Penang police keeping a close eye on areas with many foreigners

 Penang police keeping a close eye on areas with many foreigners
Recue workers carry a body bag with remains retrieved from a mass grave at an abandoned camp in a jungle some three hundred meters from the border with Malaysia, in Thailand's southern Songkhla province May 2, 2015.

GEORGE TOWN: In view of the discovery of "death camps" in southern Thailand, Penang police are monitoring areas with a high population of foreigners and their favourite hangouts.

A police source said they had done surveillance in these areas and scored several successes.

"In recent weeks, we have not come across any such (human trafficking) activities," the source added.

The biggest success came in Sungai Petani, Kedah, last year when police rescued 46 foreigners confined to a house in Taman Sejati Indah.

They were Bangladeshis and Myanmar nationals aged between 18 and 45, many of whom were found to be starving and malnourished.

In December last year, police uncovered a "slaughter house" in Bukit Mertajam, Penang, following a spate of gruesome murders involving at least 20 victims.

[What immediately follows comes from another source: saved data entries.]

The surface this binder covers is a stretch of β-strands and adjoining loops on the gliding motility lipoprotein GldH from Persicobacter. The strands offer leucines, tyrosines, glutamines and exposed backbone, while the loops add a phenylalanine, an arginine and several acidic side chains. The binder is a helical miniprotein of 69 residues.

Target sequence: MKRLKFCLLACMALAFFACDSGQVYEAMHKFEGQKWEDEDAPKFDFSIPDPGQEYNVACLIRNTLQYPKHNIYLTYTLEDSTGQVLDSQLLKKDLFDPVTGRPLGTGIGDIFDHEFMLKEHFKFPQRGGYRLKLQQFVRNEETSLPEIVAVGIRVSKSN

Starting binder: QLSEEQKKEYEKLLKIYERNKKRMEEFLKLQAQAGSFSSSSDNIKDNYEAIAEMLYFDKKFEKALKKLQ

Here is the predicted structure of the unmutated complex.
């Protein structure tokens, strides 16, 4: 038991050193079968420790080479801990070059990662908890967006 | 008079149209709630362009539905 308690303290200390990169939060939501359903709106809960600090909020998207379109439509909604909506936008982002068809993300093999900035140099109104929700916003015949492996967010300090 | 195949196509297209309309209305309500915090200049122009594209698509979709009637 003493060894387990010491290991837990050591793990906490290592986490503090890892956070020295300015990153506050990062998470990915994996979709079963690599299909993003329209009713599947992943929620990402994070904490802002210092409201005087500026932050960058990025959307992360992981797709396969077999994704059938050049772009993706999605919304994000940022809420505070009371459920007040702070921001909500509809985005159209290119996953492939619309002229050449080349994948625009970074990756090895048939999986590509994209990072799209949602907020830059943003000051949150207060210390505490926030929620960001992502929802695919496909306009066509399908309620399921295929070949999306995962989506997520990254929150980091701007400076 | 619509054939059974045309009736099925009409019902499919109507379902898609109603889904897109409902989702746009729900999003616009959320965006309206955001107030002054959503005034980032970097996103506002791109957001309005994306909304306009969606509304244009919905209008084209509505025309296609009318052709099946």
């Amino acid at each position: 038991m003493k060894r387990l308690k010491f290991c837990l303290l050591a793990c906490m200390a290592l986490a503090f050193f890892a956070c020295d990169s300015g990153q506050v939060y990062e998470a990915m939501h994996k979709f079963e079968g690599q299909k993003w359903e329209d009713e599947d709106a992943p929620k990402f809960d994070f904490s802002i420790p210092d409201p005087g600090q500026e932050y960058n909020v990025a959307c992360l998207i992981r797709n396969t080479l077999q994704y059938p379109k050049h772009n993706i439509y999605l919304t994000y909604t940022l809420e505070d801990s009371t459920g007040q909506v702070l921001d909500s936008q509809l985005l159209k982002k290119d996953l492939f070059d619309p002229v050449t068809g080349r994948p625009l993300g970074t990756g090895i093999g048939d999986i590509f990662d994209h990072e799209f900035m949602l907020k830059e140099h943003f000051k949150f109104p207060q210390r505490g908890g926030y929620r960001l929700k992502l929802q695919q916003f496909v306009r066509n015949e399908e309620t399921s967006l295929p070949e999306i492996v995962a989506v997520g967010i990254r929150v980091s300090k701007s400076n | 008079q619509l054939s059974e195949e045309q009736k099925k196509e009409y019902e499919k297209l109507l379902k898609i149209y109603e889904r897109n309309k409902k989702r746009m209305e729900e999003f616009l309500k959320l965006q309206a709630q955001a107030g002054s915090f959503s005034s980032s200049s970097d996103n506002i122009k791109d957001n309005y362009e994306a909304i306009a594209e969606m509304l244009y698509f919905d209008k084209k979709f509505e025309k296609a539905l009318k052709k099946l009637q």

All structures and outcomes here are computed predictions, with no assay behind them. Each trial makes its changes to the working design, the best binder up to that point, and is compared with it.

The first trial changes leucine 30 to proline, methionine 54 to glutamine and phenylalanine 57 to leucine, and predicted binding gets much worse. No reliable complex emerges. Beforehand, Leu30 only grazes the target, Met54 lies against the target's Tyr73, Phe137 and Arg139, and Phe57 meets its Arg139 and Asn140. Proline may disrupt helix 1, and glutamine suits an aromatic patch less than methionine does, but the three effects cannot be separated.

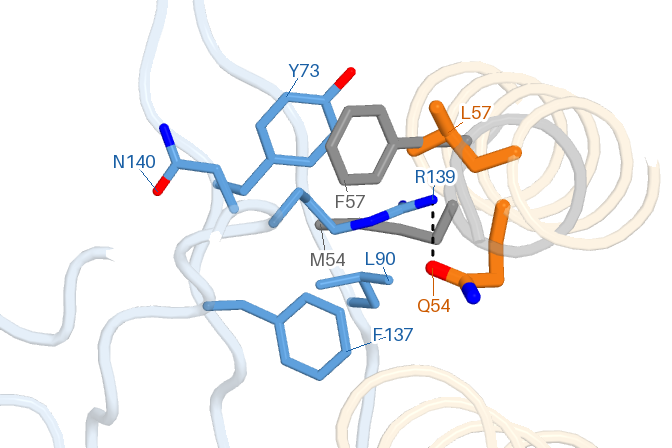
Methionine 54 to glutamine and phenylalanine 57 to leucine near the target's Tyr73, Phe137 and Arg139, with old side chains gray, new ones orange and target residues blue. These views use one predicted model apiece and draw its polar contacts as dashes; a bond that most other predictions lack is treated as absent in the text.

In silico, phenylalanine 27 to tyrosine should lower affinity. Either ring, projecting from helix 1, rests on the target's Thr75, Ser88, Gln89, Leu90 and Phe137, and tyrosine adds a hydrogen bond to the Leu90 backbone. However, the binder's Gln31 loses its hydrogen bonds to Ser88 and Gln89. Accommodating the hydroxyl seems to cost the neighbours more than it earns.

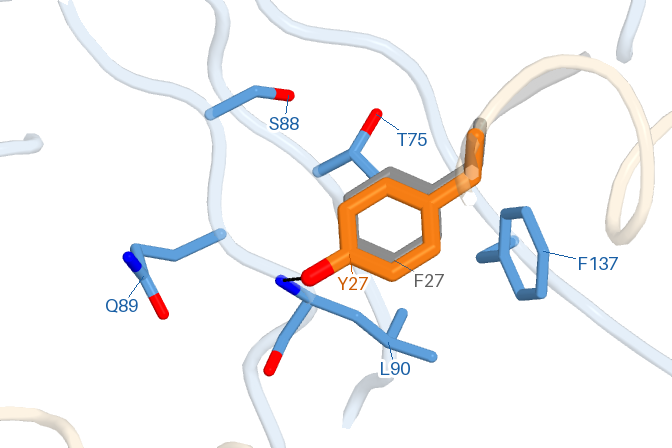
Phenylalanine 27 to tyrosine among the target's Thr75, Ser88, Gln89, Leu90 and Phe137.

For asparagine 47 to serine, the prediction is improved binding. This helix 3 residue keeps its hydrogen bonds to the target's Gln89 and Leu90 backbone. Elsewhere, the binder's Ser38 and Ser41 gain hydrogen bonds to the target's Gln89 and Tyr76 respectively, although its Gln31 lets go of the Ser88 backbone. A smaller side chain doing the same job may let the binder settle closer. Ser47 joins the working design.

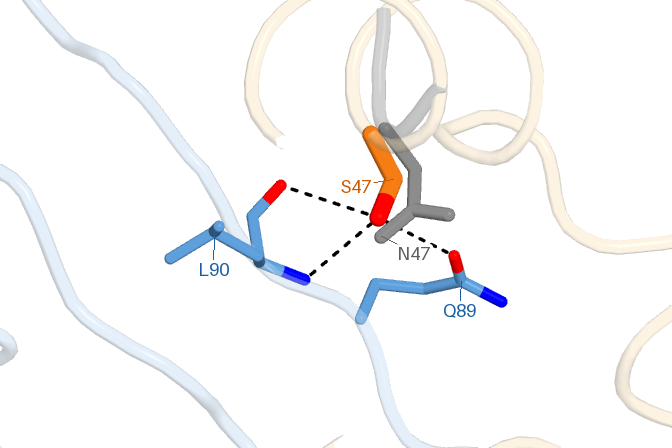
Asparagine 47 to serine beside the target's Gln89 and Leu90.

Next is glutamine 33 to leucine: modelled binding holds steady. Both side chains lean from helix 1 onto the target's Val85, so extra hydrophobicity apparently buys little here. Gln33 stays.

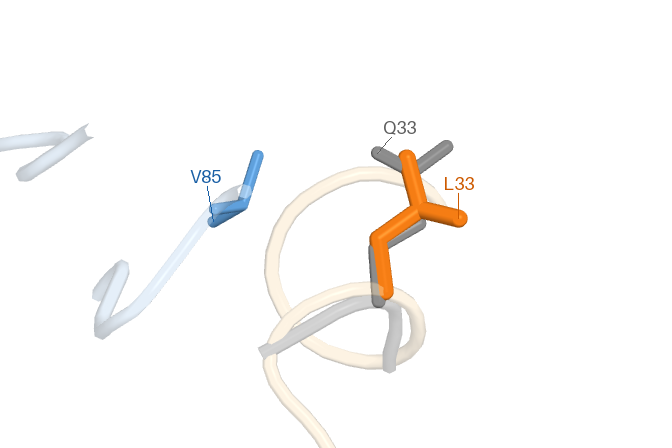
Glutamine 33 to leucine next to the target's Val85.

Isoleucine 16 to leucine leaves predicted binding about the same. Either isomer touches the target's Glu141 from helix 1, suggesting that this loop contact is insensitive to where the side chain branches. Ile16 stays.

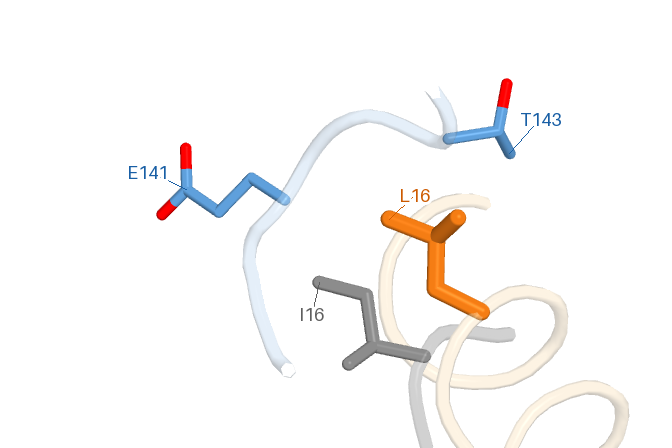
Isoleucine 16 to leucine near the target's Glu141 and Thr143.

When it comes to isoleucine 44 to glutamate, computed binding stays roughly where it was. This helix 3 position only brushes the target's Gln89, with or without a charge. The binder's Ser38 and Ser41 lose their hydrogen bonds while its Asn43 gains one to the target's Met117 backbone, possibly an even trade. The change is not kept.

The murders came to light following the discoveries of human body parts on the mainland and the island.

However, police have since clarified that the gruesome murders involving Myanmar nationals were not linked to human trafficking.

When approached, several foreign workers who said they had legal work permits claimed they were not aware of any such Rohingya in Butterworth.

Rohingya Society Malaysia secretary-general Anwar Ahmad, who has been in Malaysia for 18 years, said they had not received any reports of human trafficking relating to Rohingyas in Penang.